Sendo assim, Lula tem sido e
continua sendo um habilidoso inventor e mercador de narrativas que dão sustento
a seu sucesso político. Seu carisma junto a seus correligionários e às massas
faz com que as narrativas que ele cria se disseminem e sejam aceitas como a
expressão verdadeira e única dos fatos. Sabe-se que Lula vive politicamente da
palavra, um pouco como Freud e a psicanálise “curam” pela palavra!
Na sua mais recente narrativa,
Lula, na tentativa de evitar o julgamento de juízes, pede que eles o deixem ser
“julgado pelo povo nas urnas”. O pleito é ardiloso e levanta questionamentos sobre
as funções dos juízes e dos eleitores na democracia. A resposta pode ser
sintetizada da seguinte forma: o juiz julga e o eleitor vota, o que deixa claro
que julgar e votar são operações mentais e a atos distintos. Ao juiz é pedido o
máximo de discernimento, imparcialidade e impessoalidade ao confrontar
comportamentos de um acusado com leis previamente elaboradas, tais como a
Constituição e os diversos códigos. Deve ele afastar-se o mais possível de suas
opiniões e preferências pessoais para, após um esforço analítico confrontando
agir e leis, proferir uma sentença argumentada e, por isso mesmo, passível de
contra argumentações ou contrapontos; daí existir possibilidades de recursos.
O eleitor, por sua vez, é autônomo
e não dispõe de aparatos instrumentais e sua decisão é soberana e definitiva,
não havendo recursos possíveis, nem possibilidade de retroagir. Certo, é muito
difícil entender como um eleitor vota e quais os reais motivos que o levam a
decidir a favor de um candidato e não de outro. Os fatores a exigir dele
escolha são múltiplos e não raramente contrários: influências e interesses
pessoais, familiares, de classe, partidários, ideologias, percepções do bem
comum, confiança num candidato, preconceitos etc. Coisa certa, o poder
executivo e o legislativo tendem a renovar seus membros sem jamais superar a
fisiologia, o clientelismo e o compadrio. “Ele rouba, mas faz”!

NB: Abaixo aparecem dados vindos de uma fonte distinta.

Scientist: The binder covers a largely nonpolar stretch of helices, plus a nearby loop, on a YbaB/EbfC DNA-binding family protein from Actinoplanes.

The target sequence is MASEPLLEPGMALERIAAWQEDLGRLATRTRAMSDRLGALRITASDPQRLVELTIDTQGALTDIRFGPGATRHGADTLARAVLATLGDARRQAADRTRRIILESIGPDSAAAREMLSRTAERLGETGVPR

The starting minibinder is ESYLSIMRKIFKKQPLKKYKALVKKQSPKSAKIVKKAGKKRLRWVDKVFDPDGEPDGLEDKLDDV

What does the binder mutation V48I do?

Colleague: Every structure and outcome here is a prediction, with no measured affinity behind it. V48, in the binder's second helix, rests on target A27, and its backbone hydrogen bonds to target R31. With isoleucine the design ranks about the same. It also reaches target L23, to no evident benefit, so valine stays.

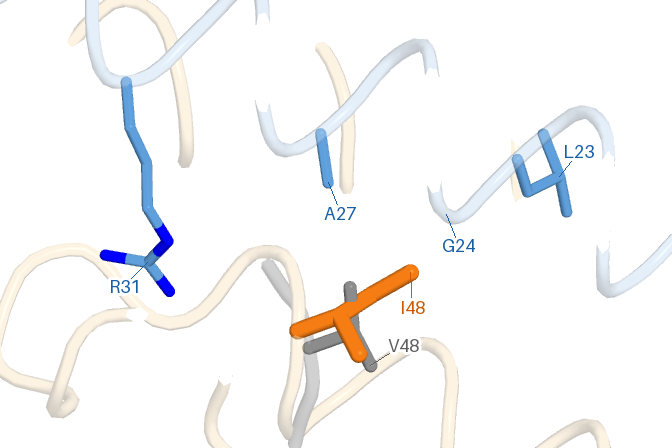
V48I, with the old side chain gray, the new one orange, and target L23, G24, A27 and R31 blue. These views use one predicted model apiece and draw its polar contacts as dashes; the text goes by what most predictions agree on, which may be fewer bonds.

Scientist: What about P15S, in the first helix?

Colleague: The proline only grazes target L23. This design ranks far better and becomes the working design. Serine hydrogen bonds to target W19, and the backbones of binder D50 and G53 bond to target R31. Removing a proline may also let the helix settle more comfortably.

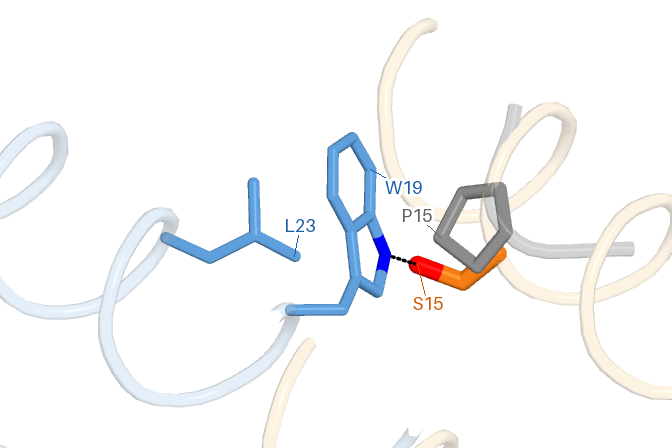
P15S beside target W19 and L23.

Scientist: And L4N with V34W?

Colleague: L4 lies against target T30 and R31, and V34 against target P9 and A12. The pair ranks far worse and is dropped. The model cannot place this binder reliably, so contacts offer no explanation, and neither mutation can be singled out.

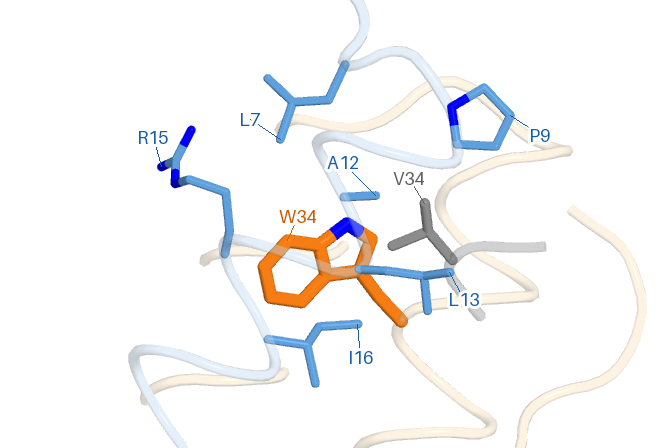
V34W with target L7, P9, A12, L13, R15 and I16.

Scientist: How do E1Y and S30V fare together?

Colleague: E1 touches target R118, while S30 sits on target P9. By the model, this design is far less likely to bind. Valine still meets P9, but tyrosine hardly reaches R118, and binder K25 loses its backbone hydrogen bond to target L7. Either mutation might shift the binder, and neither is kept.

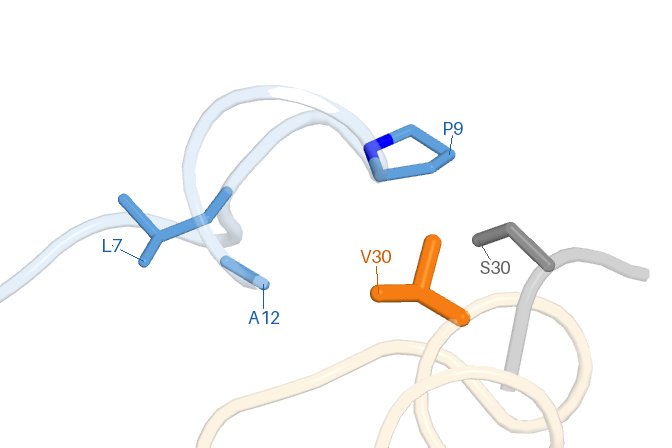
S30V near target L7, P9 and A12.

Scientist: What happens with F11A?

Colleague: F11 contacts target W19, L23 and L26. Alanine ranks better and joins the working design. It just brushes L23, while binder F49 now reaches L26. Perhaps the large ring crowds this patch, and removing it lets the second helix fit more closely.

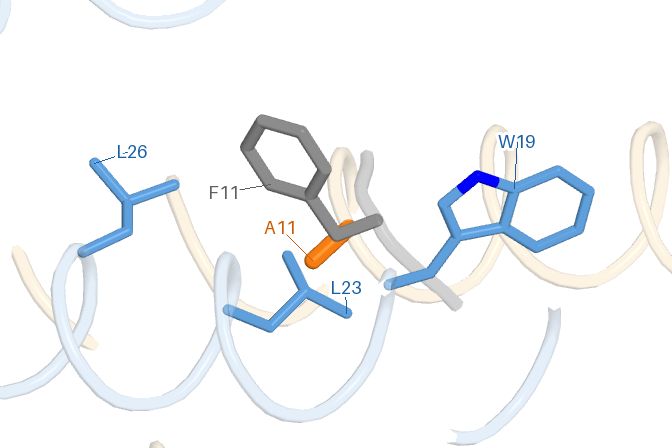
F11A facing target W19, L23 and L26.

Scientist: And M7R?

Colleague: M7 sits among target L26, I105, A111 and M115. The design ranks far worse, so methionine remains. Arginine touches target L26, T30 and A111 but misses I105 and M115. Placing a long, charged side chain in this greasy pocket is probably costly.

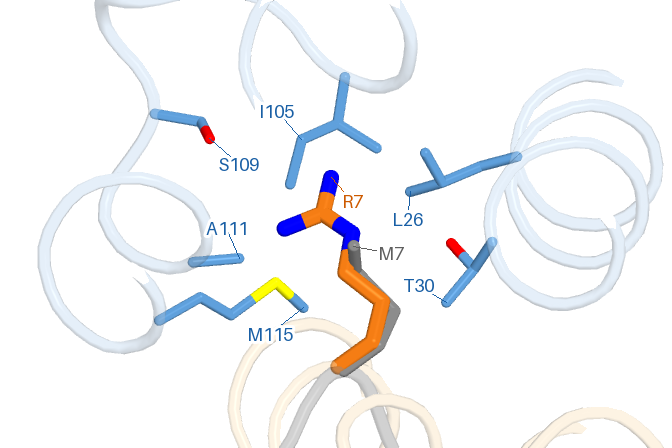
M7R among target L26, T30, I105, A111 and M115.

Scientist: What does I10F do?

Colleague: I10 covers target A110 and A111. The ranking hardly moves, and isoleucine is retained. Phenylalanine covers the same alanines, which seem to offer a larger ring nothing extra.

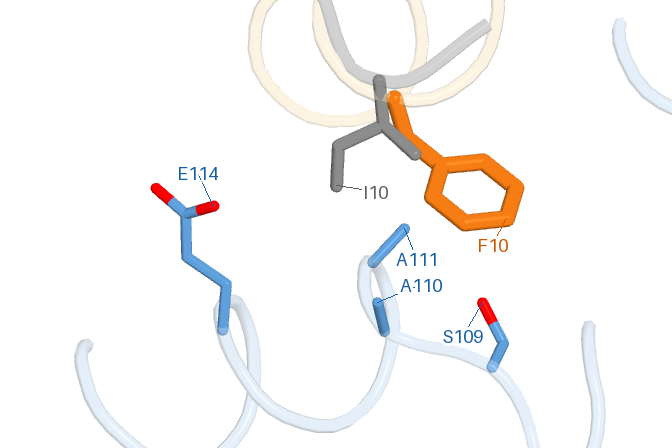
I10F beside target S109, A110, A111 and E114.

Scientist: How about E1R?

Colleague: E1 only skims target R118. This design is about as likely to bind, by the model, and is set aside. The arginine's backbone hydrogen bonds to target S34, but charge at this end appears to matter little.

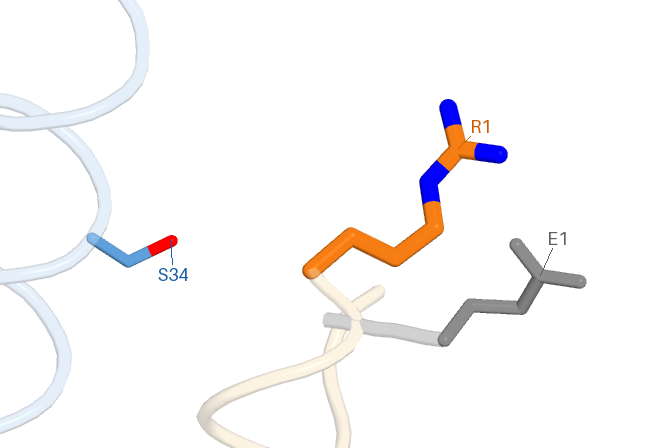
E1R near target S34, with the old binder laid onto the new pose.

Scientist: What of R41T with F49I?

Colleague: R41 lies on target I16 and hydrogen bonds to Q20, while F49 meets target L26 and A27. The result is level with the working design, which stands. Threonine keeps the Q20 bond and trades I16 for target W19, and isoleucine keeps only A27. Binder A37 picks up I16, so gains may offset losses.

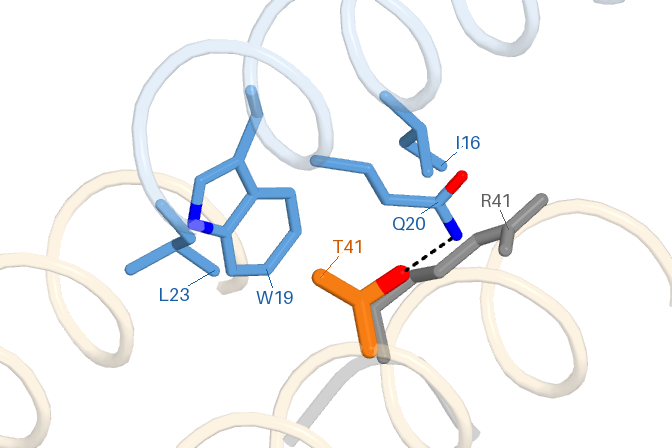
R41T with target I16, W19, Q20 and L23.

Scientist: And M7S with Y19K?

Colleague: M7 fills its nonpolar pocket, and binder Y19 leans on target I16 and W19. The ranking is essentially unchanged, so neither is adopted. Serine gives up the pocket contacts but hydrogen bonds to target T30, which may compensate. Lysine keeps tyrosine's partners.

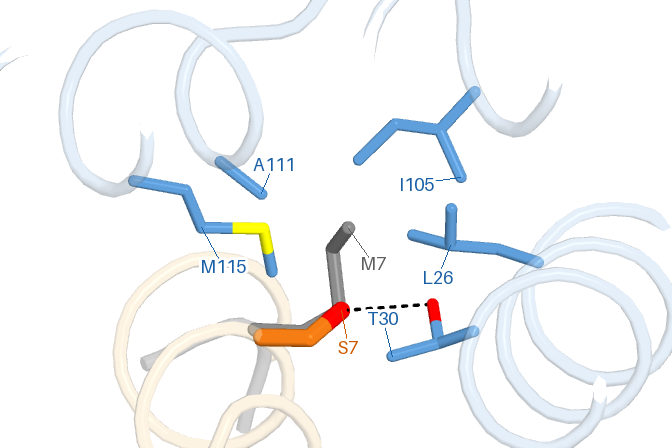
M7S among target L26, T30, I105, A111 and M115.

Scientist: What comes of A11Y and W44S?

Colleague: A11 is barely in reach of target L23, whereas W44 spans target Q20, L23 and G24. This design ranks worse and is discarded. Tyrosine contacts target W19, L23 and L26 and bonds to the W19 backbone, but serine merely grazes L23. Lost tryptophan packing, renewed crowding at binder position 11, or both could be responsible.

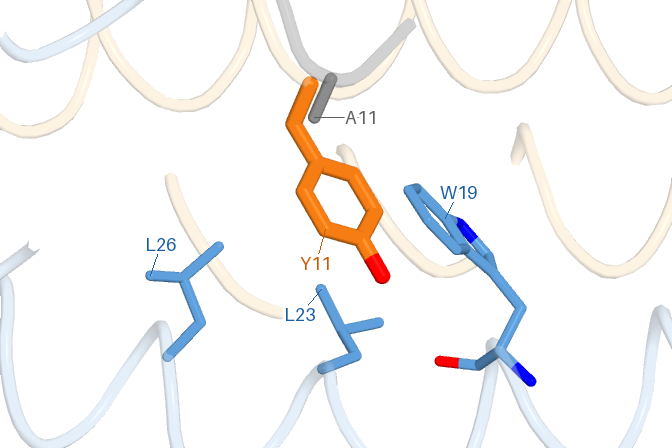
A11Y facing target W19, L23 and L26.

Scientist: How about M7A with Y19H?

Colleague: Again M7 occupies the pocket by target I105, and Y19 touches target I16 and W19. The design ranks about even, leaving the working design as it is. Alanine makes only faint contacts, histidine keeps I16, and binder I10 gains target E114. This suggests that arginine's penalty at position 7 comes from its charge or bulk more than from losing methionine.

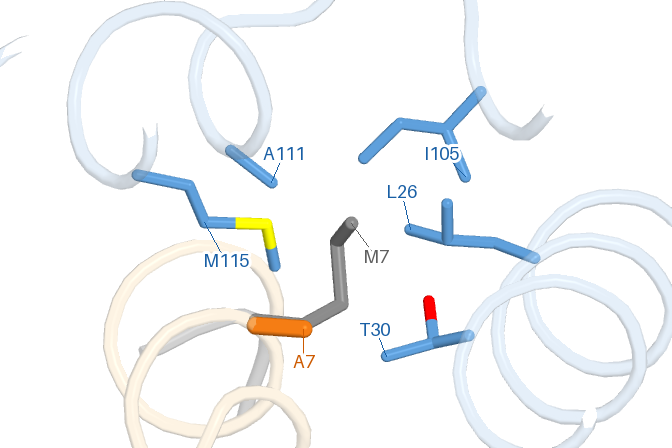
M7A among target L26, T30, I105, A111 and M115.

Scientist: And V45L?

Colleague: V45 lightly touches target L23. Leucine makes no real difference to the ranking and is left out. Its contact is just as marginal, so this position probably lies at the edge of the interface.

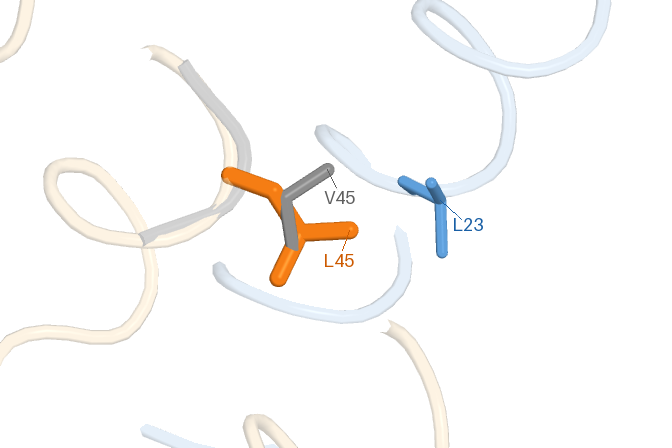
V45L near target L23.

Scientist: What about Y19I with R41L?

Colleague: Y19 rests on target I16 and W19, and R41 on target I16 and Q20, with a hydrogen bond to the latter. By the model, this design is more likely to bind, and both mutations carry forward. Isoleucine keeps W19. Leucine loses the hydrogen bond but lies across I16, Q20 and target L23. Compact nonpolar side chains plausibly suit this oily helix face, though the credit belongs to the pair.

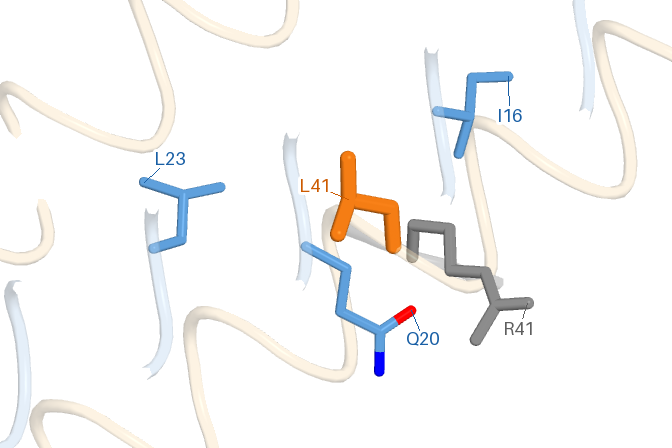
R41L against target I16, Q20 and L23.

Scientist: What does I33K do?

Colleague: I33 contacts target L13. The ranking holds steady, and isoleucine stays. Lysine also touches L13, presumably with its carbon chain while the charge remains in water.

Indaguei 4 senhoras pobres sobre
Lula. As quatro declararam-no “corrupto, igual aos outros”! Perguntei então: em
quem você votaria se a eleição fosse hoje: as quatro responderam “em Lula”. Ao
juiz é pedido um juízo sobre fatos específicos confrontando leis escritas ou
consuetudinárias na maior imparcialidade possível, juízo aliás sujeito a
revisão por outros tribunais. Ao eleitor, é dada autonomia inquestionável.
Vê-se o quanto a narrativa de Lula é astuciosa!
(*) Sociólogo
e professor titular da UFC.
Publicado In: O Povo, Opinião, de 26/3/18. p.27.